RECORDS SHOWN below:

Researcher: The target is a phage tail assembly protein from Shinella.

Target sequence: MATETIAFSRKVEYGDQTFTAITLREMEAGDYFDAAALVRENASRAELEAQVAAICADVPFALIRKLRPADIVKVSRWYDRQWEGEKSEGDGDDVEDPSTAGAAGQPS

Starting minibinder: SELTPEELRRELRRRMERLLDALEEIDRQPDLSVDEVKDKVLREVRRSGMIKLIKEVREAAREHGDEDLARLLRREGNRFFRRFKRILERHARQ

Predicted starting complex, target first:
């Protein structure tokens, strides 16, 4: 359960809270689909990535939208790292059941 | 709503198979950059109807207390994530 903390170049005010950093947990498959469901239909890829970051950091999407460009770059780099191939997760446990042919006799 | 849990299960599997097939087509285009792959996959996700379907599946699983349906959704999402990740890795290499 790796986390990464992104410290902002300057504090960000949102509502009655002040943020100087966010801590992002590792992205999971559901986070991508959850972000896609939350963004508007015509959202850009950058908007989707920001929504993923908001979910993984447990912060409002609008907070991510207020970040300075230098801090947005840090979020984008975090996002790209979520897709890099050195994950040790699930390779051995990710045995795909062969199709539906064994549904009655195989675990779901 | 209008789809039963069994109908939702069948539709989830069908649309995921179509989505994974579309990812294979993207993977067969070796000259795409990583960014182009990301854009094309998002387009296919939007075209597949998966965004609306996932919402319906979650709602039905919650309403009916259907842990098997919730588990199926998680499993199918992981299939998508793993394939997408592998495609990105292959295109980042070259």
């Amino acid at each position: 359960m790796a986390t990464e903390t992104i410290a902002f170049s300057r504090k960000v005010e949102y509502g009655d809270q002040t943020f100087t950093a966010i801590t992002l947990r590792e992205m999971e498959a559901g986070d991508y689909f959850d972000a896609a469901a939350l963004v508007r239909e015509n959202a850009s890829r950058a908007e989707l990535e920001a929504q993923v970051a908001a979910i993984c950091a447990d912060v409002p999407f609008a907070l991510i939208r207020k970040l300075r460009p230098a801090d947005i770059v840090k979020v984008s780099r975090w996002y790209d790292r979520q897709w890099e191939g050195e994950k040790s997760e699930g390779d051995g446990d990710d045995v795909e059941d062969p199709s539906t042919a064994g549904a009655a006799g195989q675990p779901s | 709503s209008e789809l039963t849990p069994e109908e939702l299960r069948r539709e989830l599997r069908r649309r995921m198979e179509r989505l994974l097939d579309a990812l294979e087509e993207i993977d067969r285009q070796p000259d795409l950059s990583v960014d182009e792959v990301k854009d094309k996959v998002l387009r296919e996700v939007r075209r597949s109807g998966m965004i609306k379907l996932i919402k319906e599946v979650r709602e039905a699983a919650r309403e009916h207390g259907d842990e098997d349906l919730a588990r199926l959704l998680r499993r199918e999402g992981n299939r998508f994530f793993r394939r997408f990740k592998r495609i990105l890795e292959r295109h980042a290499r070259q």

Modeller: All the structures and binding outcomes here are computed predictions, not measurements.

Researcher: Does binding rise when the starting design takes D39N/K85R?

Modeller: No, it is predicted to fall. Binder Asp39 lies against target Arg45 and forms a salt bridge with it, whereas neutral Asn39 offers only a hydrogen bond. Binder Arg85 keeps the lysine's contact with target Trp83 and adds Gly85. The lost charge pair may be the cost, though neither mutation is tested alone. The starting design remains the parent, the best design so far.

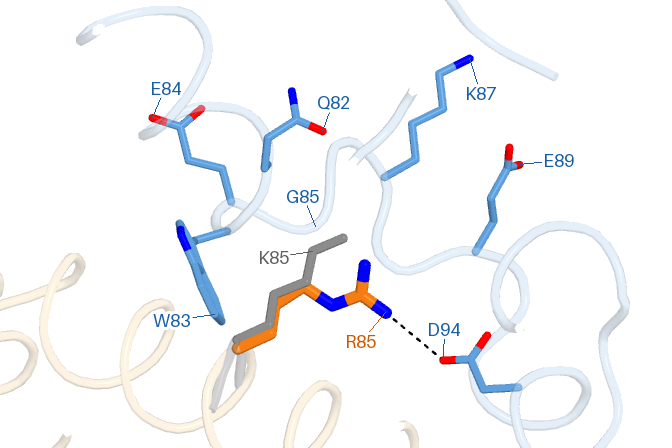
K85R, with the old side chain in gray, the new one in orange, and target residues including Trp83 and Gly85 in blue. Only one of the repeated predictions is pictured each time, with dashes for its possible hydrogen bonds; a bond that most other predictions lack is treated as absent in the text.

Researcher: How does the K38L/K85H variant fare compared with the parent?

End of RECORDS SHOWN.
RECORDS SHOWN below:

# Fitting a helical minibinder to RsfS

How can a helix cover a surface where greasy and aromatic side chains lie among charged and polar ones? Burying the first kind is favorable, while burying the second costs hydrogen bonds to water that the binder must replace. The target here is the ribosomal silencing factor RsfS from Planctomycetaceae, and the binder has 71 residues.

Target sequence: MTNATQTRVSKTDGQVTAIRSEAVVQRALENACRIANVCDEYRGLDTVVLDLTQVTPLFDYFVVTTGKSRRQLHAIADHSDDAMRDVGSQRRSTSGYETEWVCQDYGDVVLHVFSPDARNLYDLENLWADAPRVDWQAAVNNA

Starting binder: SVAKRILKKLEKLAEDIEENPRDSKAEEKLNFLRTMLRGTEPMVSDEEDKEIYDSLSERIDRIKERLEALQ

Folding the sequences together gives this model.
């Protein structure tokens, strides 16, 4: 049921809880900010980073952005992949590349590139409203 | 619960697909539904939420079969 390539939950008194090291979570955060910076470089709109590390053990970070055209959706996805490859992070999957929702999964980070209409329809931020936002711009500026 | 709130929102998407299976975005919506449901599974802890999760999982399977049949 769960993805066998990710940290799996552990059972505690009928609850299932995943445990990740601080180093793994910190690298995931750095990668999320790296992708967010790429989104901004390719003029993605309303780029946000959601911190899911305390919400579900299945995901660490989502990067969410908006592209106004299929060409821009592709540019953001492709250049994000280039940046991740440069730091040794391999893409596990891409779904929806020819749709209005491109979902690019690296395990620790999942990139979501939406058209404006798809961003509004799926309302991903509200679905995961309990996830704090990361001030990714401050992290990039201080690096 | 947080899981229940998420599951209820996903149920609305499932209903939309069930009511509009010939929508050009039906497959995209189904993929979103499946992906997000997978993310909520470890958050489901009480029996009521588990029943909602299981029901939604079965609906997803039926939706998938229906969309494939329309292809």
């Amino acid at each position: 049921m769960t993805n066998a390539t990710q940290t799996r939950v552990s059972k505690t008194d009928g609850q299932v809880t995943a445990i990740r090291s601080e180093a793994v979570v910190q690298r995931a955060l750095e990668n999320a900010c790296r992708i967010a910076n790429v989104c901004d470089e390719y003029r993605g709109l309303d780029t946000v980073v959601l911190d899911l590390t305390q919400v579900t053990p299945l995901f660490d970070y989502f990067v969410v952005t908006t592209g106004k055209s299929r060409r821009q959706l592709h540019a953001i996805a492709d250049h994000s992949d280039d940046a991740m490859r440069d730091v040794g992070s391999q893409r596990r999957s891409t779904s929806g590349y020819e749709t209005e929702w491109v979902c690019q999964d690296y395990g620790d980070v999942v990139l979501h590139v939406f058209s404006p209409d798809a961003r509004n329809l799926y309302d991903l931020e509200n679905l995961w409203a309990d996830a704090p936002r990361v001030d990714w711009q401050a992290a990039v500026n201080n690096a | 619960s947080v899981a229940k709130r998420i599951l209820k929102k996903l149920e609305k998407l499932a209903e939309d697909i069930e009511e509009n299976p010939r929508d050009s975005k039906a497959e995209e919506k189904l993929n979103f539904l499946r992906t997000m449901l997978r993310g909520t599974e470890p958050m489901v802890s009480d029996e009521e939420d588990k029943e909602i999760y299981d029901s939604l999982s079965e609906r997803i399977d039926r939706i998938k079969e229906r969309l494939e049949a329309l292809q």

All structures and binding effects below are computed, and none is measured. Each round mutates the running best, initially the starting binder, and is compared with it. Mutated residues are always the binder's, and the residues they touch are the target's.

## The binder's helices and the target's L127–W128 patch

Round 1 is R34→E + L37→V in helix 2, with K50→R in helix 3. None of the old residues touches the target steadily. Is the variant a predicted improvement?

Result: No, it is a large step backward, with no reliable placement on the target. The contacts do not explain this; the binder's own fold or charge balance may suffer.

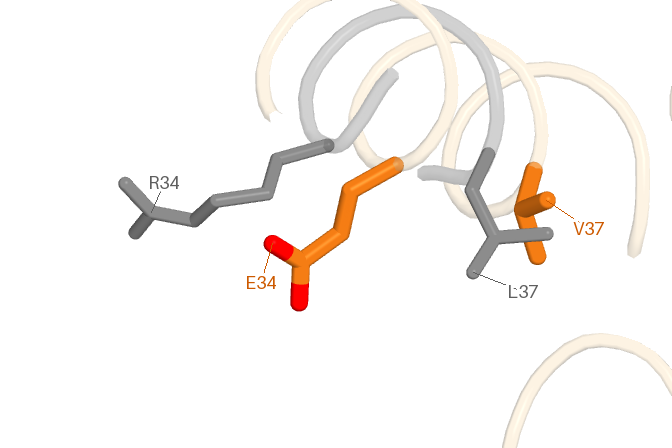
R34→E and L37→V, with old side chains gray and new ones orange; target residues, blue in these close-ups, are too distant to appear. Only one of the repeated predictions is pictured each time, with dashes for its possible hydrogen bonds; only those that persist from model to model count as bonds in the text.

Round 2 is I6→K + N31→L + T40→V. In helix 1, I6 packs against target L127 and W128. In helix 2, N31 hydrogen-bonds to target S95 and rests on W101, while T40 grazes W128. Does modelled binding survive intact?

End of RECORDS SHOWN.

_PROBLEM DESCRIPTION_
Using the entries above, repeat only the lines from the one containing "Researcher: The target" through the one containing "Predicted starting complex, target", end lines included.

_EXERCISE SOLUTION_
Researcher: The target is a phage tail assembly protein from Shinella.

Target sequence: MATETIAFSRKVEYGDQTFTAITLREMEAGDYFDAAALVRENASRAELEAQVAAICADVPFALIRKLRPADIVKVSRWYDRQWEGEKSEGDGDDVEDPSTAGAAGQPS

Starting minibinder: SELTPEELRRELRRRMERLLDALEEIDRQPDLSVDEVKDKVLREVRRSGMIKLIKEVREAAREHGDEDLARLLRREGNRFFRRFKRILERHARQ

Predicted starting complex, target first:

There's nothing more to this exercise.